— Work task —
Pull out each line of the records holding the string "lower".

Records supplied START

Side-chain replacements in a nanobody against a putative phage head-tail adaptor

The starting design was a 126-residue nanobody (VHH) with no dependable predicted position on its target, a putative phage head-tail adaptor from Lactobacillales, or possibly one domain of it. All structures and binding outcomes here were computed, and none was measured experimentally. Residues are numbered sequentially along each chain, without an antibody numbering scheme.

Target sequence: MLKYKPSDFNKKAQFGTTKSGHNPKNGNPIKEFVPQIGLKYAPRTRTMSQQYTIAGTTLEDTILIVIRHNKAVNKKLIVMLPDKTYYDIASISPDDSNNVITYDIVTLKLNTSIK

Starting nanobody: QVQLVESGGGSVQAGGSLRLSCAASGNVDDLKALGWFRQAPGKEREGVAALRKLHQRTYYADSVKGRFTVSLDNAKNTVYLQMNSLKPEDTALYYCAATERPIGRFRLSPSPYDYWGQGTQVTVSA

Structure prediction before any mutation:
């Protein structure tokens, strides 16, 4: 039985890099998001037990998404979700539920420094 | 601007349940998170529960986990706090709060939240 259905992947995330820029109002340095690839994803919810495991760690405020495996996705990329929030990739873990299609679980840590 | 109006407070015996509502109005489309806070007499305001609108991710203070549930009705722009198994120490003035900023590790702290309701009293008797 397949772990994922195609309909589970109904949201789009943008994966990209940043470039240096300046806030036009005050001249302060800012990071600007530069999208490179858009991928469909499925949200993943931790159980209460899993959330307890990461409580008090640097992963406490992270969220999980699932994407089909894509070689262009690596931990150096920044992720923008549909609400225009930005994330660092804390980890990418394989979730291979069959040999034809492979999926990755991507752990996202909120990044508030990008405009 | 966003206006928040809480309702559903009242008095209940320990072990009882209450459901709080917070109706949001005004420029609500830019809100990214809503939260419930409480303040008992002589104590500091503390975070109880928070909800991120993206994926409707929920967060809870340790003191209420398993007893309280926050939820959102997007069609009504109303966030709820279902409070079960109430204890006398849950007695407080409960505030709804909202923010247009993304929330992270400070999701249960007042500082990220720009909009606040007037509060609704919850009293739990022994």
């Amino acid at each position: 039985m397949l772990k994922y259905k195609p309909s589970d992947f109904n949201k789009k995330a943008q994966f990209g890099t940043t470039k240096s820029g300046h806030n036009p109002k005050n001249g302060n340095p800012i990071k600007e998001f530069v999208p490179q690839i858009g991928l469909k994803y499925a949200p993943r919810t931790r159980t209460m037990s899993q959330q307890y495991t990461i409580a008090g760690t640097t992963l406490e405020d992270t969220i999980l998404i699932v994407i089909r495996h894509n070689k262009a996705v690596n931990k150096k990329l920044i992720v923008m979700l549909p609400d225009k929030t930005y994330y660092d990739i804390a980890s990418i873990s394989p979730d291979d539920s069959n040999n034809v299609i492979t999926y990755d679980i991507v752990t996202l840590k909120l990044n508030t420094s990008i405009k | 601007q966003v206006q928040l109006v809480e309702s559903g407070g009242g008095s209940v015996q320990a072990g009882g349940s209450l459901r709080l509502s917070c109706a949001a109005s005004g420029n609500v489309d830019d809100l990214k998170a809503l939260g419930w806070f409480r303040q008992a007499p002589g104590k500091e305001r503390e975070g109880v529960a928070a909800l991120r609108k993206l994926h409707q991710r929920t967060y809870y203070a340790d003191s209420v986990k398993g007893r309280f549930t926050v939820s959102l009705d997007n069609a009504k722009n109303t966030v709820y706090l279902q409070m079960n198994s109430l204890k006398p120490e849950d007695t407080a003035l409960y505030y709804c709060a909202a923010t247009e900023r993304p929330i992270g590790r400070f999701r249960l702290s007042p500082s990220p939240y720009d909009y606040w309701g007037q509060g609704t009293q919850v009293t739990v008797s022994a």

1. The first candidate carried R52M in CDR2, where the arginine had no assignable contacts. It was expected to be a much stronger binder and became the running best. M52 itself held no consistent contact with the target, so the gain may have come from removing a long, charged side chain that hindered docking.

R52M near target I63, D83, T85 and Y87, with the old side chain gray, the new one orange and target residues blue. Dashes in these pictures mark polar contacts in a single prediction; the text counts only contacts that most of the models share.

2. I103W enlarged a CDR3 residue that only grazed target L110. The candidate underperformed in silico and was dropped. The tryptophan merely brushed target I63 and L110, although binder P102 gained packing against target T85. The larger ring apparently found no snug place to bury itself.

Records supplied END
Records supplied START

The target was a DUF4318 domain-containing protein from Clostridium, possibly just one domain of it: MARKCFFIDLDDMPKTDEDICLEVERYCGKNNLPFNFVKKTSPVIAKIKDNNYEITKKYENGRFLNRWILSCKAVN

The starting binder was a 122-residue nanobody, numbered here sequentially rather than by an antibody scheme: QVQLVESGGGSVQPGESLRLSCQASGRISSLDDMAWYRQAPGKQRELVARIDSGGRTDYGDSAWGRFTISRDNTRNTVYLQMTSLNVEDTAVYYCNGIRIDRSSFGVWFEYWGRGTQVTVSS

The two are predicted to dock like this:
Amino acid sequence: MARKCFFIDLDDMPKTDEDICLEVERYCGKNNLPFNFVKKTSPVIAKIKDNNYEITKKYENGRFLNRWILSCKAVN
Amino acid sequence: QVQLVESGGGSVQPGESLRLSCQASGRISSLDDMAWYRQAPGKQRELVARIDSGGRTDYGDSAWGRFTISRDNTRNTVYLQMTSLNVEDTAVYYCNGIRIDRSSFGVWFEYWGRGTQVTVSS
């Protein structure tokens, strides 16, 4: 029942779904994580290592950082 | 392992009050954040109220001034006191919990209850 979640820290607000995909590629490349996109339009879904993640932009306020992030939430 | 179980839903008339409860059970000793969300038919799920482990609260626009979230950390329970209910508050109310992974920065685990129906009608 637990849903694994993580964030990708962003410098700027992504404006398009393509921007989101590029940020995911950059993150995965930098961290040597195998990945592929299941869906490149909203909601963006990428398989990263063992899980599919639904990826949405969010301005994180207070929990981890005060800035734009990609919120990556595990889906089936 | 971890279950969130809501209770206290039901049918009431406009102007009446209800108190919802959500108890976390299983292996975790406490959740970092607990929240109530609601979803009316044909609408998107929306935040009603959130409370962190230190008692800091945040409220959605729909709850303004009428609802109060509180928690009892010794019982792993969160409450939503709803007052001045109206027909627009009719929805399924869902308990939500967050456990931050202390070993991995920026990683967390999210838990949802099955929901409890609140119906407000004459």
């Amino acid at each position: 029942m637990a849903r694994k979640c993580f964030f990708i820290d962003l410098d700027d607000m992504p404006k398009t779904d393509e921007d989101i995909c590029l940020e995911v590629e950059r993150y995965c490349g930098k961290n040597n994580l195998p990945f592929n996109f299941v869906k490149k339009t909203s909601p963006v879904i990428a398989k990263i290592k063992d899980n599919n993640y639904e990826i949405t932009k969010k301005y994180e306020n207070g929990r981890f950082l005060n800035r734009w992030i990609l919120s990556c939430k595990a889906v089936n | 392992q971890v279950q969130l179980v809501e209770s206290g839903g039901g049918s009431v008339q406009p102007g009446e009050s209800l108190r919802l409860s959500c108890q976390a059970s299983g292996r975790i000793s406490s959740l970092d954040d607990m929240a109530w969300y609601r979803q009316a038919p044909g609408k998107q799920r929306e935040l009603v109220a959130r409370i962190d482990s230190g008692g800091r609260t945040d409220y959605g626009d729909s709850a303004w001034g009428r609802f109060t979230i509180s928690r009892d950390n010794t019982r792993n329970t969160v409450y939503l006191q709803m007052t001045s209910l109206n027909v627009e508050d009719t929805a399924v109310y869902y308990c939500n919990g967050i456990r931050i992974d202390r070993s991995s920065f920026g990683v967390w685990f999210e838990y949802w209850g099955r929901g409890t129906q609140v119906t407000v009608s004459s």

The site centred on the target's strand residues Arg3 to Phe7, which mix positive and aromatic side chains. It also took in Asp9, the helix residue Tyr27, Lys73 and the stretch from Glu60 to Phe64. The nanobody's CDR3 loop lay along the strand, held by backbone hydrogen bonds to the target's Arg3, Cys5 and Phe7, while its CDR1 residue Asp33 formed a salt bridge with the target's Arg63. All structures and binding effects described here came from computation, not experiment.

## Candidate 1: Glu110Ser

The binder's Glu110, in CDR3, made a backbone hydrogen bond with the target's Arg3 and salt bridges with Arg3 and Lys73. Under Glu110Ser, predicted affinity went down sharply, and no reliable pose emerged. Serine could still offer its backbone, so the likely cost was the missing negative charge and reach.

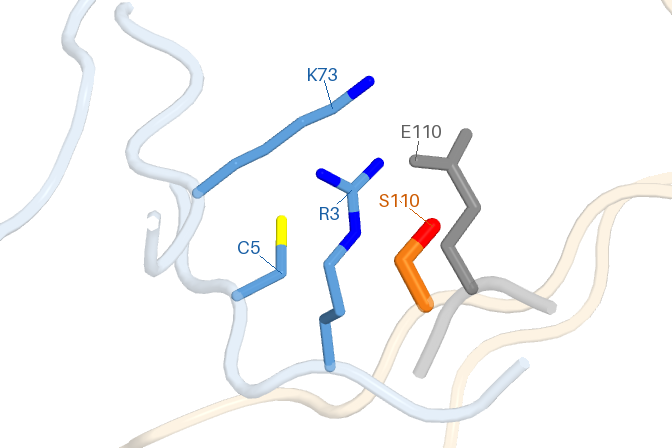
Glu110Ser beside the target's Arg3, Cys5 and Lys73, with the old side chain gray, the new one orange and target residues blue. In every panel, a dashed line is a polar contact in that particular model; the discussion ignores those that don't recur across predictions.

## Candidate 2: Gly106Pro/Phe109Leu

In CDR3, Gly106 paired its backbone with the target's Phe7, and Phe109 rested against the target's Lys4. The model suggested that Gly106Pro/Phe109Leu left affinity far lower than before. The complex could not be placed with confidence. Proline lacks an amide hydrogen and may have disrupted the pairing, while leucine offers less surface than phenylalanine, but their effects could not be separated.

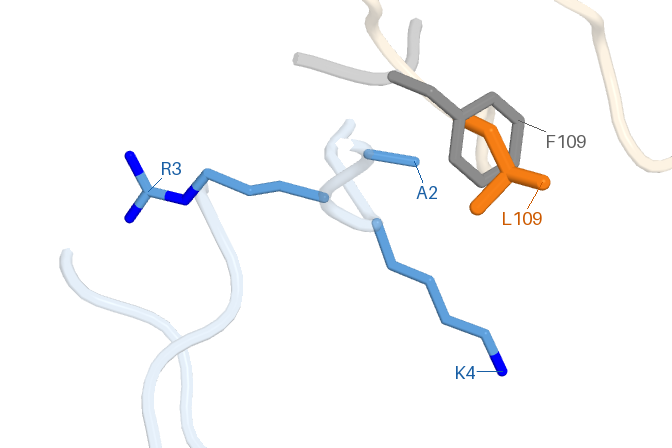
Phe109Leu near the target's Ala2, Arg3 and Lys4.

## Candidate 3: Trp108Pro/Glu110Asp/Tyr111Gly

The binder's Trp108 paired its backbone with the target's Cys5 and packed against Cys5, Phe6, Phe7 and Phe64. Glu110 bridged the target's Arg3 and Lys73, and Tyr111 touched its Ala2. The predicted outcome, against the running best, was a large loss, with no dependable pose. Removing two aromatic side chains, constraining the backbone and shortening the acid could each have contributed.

Records supplied END
Records supplied START

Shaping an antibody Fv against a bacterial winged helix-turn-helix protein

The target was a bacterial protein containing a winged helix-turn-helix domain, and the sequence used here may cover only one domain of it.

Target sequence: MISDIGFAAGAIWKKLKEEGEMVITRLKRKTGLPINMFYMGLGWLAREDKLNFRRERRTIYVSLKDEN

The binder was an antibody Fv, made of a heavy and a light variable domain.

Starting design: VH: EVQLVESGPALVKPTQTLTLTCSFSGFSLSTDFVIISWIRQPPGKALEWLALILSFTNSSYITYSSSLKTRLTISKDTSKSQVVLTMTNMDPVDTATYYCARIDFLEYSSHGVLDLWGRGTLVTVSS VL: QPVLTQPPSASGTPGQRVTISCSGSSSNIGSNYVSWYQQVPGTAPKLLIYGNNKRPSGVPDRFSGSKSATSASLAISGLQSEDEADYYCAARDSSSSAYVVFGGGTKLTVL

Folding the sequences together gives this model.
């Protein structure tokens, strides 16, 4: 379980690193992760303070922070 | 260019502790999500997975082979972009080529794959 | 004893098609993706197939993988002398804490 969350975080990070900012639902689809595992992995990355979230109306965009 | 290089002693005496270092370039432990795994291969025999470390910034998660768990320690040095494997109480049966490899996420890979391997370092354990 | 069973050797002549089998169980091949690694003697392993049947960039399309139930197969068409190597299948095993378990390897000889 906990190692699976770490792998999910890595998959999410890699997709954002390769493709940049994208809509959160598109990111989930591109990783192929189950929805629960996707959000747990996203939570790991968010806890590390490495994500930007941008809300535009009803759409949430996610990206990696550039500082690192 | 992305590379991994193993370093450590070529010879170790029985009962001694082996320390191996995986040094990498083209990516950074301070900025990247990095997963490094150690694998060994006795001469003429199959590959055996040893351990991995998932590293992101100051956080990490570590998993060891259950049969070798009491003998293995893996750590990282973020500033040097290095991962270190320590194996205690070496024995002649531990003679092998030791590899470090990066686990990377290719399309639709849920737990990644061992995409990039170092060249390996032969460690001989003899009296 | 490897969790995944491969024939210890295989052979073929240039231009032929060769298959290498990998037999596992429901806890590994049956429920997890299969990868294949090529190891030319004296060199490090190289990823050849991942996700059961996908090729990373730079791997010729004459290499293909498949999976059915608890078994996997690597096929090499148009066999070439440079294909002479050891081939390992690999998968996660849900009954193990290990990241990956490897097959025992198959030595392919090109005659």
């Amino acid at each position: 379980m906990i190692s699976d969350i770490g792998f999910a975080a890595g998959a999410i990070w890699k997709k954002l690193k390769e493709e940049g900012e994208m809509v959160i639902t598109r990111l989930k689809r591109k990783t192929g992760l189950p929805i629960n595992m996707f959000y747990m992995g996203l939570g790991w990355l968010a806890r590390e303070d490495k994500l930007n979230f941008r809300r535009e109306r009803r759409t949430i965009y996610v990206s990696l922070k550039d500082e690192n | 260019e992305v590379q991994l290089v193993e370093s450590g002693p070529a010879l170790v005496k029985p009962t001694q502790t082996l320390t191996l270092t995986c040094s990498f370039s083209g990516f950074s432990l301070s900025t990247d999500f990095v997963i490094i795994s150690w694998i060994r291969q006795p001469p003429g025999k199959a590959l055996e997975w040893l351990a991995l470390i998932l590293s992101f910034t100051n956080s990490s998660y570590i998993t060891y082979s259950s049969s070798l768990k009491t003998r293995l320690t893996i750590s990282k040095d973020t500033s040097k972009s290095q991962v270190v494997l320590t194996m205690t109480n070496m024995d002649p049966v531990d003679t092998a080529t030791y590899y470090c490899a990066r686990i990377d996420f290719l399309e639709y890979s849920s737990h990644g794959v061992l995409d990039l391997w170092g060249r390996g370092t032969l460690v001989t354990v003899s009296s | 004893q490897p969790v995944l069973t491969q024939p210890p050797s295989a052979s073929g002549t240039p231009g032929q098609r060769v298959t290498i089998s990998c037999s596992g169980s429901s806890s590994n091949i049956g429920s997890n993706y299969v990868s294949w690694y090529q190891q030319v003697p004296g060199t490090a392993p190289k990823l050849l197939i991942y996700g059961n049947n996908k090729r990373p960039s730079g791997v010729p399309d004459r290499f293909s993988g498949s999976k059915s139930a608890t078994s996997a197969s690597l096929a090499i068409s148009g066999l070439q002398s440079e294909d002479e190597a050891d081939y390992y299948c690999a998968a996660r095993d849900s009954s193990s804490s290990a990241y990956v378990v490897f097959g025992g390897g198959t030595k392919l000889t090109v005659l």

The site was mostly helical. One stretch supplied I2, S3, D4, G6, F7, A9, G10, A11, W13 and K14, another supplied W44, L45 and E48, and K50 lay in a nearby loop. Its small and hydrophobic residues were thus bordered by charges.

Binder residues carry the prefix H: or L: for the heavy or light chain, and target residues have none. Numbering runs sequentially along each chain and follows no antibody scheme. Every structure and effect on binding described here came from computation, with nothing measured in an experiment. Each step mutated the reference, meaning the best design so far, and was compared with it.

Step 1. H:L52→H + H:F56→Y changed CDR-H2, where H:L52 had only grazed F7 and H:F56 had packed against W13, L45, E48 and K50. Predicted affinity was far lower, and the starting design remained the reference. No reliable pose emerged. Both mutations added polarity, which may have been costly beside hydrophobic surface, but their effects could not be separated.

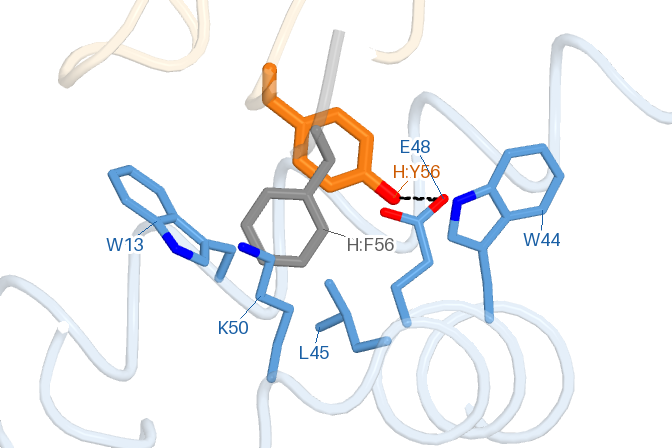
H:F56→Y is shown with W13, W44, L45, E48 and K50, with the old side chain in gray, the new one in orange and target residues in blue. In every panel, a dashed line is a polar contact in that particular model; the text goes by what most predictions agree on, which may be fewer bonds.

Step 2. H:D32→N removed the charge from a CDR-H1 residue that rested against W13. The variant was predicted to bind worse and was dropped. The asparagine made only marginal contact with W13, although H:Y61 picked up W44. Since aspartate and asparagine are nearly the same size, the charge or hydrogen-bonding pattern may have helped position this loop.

Records supplied END

— Exercise solution —
In CDR3, Gly106 paired its backbone with the target's Phe7, and Phe109 rested against the target's Lys4. The model suggested that Gly106Pro/Phe109Leu left affinity far lower than before. The complex could not be placed with confidence. Proline lacks an amide hydrogen and may have disrupted the pairing, while leucine offers less surface than phenylalanine, but their effects could not be separated.
Step 1. H:L52→H + H:F56→Y changed CDR-H2, where H:L52 had only grazed F7 and H:F56 had packed against W13, L45, E48 and K50. Predicted affinity was far lower, and the starting design remained the reference. No reliable pose emerged. Both mutations added polarity, which may have been costly beside hydrophobic surface, but their effects could not be separated.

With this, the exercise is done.